▶ [Your task] Transcribe exactly the lines below that begin at the line with "Client: And A44P/F70L?" and stop after the line with "Client: What happens with F39L/N43A?", leaving out every picture.
──────── Task inputs
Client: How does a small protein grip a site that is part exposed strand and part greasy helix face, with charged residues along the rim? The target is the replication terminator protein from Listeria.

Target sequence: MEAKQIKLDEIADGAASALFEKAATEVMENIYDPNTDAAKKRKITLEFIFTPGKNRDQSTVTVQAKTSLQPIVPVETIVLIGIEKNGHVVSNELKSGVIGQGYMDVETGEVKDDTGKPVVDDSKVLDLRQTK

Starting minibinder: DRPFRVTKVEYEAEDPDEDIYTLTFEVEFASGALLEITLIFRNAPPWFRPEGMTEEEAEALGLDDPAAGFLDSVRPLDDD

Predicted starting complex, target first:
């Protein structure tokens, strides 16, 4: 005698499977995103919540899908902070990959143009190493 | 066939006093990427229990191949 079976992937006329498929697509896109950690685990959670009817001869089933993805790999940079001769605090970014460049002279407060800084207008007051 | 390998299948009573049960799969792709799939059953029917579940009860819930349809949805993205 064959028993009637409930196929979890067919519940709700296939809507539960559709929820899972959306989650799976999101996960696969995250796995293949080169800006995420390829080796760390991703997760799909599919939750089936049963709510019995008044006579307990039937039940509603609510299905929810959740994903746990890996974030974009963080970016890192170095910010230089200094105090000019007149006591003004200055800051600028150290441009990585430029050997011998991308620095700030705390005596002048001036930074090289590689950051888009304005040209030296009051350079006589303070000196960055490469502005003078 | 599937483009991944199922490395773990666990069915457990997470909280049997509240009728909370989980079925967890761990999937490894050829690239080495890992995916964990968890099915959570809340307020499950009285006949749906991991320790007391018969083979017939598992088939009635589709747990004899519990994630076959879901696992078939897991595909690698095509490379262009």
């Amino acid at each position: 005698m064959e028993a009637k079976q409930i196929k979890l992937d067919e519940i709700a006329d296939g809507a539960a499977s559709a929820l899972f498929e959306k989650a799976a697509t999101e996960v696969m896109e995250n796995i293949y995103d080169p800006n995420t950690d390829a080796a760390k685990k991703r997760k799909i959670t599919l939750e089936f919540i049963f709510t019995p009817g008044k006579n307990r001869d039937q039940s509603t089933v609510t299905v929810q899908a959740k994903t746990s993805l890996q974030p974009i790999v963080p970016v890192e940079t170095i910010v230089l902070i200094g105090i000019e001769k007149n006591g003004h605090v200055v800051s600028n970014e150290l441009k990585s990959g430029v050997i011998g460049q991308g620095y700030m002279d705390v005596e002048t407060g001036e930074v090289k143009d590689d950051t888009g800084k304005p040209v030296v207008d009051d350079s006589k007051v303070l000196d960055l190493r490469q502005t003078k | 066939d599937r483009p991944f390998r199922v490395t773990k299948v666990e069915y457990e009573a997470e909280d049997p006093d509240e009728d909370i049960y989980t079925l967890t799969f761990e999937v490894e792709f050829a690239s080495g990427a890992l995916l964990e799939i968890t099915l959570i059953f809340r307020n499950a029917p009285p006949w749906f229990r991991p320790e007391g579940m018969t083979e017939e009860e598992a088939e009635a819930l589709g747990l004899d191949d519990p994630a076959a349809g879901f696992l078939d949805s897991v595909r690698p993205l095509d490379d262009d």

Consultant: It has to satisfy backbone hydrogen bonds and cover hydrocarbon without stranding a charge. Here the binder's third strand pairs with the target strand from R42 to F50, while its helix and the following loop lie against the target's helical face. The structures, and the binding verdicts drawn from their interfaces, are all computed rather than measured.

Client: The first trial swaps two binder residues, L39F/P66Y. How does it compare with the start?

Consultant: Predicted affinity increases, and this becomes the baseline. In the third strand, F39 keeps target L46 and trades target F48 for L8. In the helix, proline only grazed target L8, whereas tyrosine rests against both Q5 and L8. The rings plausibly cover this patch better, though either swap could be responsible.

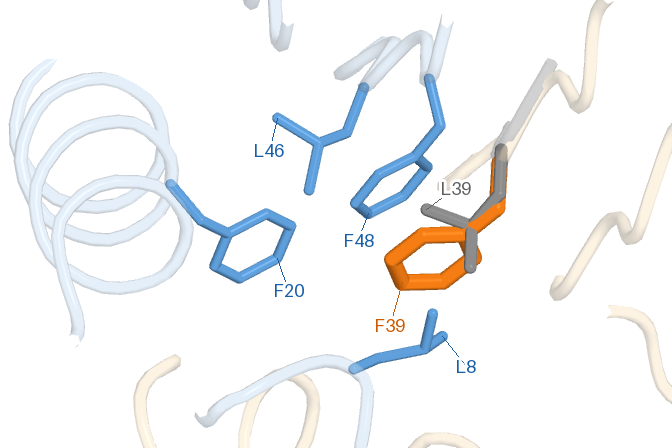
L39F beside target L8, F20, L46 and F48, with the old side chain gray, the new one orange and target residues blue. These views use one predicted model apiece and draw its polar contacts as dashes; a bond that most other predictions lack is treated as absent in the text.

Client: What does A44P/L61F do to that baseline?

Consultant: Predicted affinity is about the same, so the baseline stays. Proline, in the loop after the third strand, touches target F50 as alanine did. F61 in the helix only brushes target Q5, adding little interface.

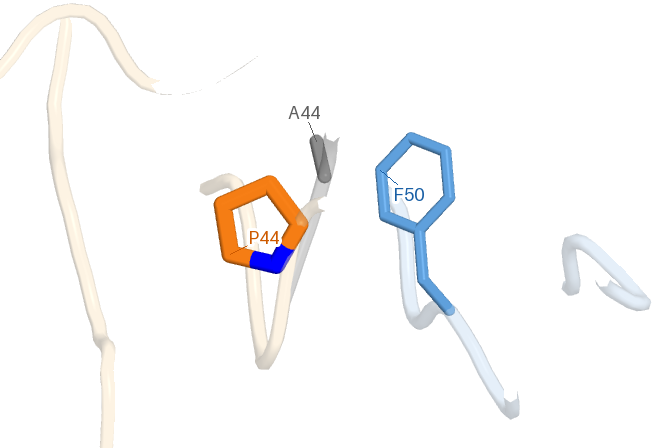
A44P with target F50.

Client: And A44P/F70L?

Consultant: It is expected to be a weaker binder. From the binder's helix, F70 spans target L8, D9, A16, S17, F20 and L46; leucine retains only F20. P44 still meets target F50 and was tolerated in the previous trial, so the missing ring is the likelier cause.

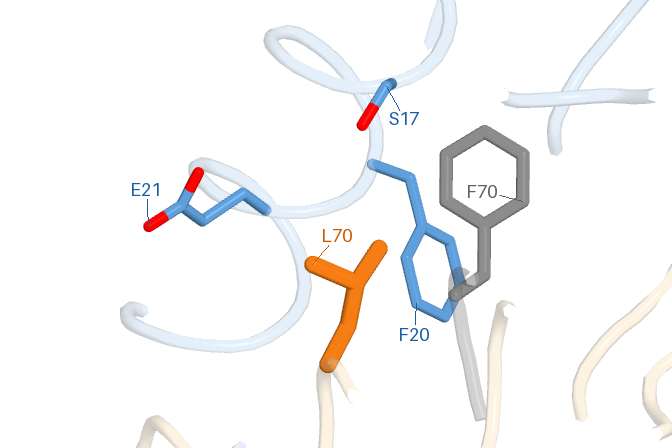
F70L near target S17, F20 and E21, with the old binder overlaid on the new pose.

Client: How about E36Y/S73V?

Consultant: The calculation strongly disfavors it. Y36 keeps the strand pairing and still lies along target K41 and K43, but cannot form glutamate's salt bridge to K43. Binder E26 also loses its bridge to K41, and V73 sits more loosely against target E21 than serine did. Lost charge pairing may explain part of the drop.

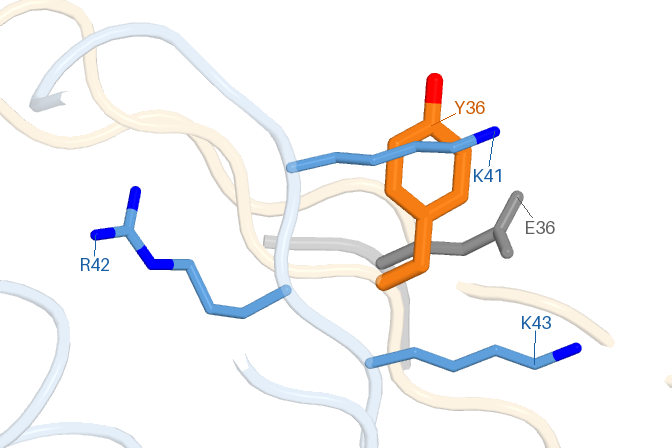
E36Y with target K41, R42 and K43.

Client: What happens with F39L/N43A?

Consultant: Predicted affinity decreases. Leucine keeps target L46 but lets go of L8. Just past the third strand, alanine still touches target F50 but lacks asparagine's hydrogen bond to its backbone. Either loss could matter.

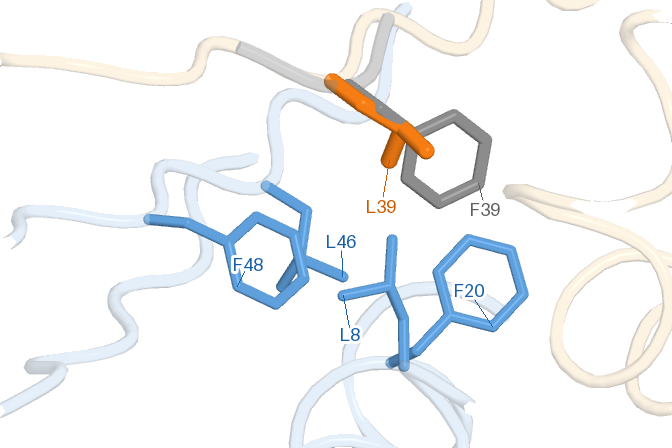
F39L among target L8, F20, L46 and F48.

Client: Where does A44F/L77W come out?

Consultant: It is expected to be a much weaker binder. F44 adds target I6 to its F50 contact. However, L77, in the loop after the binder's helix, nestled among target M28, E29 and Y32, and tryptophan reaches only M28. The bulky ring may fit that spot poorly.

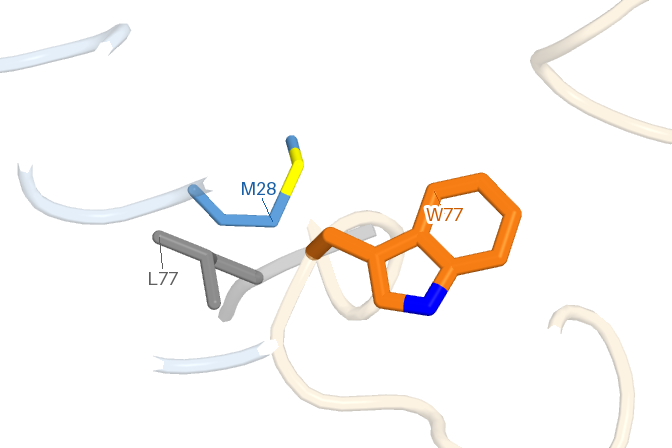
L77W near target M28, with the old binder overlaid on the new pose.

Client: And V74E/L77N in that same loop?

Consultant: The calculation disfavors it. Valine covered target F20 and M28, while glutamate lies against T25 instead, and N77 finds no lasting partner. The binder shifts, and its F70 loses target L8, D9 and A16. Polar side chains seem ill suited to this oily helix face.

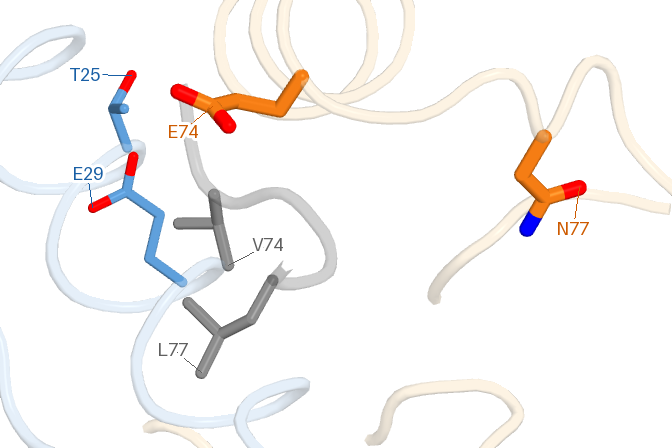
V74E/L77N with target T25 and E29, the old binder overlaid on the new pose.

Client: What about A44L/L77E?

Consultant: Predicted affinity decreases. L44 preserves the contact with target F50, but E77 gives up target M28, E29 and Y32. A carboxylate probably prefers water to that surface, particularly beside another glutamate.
────────────────
▶ [Response to this task]
Client: And A44P/F70L?

Consultant: It is expected to be a weaker binder. From the binder's helix, F70 spans target L8, D9, A16, S17, F20 and L46; leucine retains only F20. P44 still meets target F50 and was tolerated in the previous trial, so the missing ring is the likelier cause.

F70L near target S17, F20 and E21, with the old binder overlaid on the new pose.

Client: How about E36Y/S73V?

Consultant: The calculation strongly disfavors it. Y36 keeps the strand pairing and still lies along target K41 and K43, but cannot form glutamate's salt bridge to K43. Binder E26 also loses its bridge to K41, and V73 sits more loosely against target E21 than serine did. Lost charge pairing may explain part of the drop.

E36Y with target K41, R42 and K43.

Client: What happens with F39L/N43A?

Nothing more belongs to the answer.